With the development of dental materials, adhesives as auxiliary materials for oral restoration materials are increasingly receiving widespread attention from dental material researchers. Adhesive materials play an important role in oral restoration, not only promoting the retention effect of the restoration and improving the bending strength of the restoration and abutment, but also improving the edge sealing effect, reducing edge micro leakage, and avoiding adverse effects on the restoration.

Zinc phosphate adhesive is the earliest bonding material used in oral repair, which essentially relies on mechanical retention and does not have chemical adhesion, only serving as an edge sealing agent. However, due to the solubility of zinc phosphate in saliva, it can cause micro leakage at the edge of the repair body. Therefore, preventing edge micro leakage and improving the bonding performance of zinc phosphate cement are still topics for further research.

Polycarboxylate zinc adhesive has hydrophilicity, expands the bonding area with dentin, and has chemical binding force with dentin in addition to mechanical bonding force. However, this cement has low compressive strength and is not suitable for repairing areas with high chewing pressure.

Glass ionomer adhesive is an ideal adhesive with strong adhesion, high hardness, and anti caries properties. It can form ion bonds with components in dental tissue to generate bonding and retention force. But its elastic modulus is low, making it unsuitable for use in areas with high chewing pressure. In addition, there is a resin reinforced glass ionomer binder, which is formed by modifying traditional glass ionomer binders. The curing method has both ion bonding and photo curing effects, and the mechanical strength and edge sealing have been significantly improved.

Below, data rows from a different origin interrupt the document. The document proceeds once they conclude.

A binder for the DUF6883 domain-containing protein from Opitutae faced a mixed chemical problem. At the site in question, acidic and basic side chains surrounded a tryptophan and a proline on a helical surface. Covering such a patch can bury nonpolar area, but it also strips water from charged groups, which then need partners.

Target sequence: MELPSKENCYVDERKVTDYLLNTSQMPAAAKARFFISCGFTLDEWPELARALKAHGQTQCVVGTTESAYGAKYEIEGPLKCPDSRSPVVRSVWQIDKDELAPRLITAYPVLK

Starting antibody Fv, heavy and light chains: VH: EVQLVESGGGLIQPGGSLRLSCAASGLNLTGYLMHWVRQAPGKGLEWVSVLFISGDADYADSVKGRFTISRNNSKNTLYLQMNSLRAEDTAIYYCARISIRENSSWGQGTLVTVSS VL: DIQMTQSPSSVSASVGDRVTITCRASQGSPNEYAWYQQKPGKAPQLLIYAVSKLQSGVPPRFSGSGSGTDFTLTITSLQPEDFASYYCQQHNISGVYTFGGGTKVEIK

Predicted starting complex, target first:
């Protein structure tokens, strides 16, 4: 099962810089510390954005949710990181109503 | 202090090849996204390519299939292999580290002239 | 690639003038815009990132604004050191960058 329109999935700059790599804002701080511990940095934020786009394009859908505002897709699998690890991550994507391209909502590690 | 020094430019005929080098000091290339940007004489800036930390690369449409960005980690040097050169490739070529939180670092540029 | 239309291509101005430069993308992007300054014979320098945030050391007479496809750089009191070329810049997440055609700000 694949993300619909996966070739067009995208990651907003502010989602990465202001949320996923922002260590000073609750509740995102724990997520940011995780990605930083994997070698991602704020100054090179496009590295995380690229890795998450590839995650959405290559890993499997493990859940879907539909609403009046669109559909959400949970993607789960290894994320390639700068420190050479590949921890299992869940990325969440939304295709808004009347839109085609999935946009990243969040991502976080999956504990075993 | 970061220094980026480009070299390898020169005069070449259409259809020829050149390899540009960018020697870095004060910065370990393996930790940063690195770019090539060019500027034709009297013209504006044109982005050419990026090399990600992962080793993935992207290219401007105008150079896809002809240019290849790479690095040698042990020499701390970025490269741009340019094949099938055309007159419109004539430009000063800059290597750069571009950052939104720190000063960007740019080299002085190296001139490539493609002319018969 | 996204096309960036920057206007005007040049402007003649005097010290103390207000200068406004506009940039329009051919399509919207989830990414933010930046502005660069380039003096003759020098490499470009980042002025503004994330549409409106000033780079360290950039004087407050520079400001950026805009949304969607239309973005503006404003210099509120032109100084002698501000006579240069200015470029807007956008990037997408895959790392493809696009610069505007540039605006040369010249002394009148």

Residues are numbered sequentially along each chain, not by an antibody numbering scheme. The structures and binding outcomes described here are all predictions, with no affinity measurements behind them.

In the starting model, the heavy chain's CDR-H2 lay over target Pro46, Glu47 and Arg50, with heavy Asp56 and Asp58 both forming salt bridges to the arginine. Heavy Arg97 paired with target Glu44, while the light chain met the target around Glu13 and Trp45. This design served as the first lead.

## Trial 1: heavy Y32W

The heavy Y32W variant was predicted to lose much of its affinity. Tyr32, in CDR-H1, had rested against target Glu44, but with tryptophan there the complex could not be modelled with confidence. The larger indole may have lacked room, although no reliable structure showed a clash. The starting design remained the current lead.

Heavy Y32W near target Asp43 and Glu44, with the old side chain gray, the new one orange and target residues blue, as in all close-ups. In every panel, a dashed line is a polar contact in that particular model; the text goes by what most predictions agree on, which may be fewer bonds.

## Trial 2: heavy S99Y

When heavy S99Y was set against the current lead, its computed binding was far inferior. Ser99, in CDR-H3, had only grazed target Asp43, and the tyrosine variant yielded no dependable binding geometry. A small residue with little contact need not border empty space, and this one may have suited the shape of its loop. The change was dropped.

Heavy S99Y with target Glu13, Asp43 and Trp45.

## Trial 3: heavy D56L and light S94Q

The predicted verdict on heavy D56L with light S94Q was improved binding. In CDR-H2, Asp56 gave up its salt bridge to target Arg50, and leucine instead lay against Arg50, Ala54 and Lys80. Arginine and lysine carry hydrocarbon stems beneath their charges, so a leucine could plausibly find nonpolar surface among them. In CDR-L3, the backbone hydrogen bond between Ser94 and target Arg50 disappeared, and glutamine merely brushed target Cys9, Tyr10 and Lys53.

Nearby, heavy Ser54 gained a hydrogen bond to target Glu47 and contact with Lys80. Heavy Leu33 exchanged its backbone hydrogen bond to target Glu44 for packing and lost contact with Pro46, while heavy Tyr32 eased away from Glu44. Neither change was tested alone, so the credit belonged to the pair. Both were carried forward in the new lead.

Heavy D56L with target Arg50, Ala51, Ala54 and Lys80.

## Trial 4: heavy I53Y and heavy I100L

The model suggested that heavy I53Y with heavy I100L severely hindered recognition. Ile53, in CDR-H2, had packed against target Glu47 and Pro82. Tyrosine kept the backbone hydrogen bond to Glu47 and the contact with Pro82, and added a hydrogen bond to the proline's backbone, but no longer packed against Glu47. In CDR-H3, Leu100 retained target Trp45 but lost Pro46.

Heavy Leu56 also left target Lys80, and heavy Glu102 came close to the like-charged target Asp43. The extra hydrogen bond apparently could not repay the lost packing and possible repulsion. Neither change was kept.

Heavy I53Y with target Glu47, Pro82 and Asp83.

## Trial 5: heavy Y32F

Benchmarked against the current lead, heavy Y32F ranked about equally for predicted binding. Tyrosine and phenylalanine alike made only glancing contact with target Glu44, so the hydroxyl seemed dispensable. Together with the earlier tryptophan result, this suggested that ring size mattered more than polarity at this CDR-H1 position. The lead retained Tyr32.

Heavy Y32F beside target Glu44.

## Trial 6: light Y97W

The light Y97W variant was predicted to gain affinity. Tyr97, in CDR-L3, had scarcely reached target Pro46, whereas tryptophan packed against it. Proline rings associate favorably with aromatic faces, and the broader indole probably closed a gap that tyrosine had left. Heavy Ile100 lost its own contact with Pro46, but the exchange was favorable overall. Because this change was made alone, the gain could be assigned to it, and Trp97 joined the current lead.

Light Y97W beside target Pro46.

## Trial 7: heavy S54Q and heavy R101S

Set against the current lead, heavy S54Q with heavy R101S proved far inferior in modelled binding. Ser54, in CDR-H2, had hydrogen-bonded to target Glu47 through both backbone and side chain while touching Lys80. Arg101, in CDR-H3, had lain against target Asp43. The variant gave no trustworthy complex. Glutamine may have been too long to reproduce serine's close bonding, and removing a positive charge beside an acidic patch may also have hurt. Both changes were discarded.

In the field of dental restoration, resin adhesives have become the most commonly used adhesive. Due to its superior bonding and aesthetic properties, this material is increasingly receiving widespread attention in clinical work. According to the different curing initiation systems, resin cement can be divided into three types: chemical curing type, light curing type, and double curing type. Dual curing resin is a self-adhesive resin cement that does not require acid etching or adhesive coating on the surface of the adhesive during use. It is easy to operate and has a good bonding effect.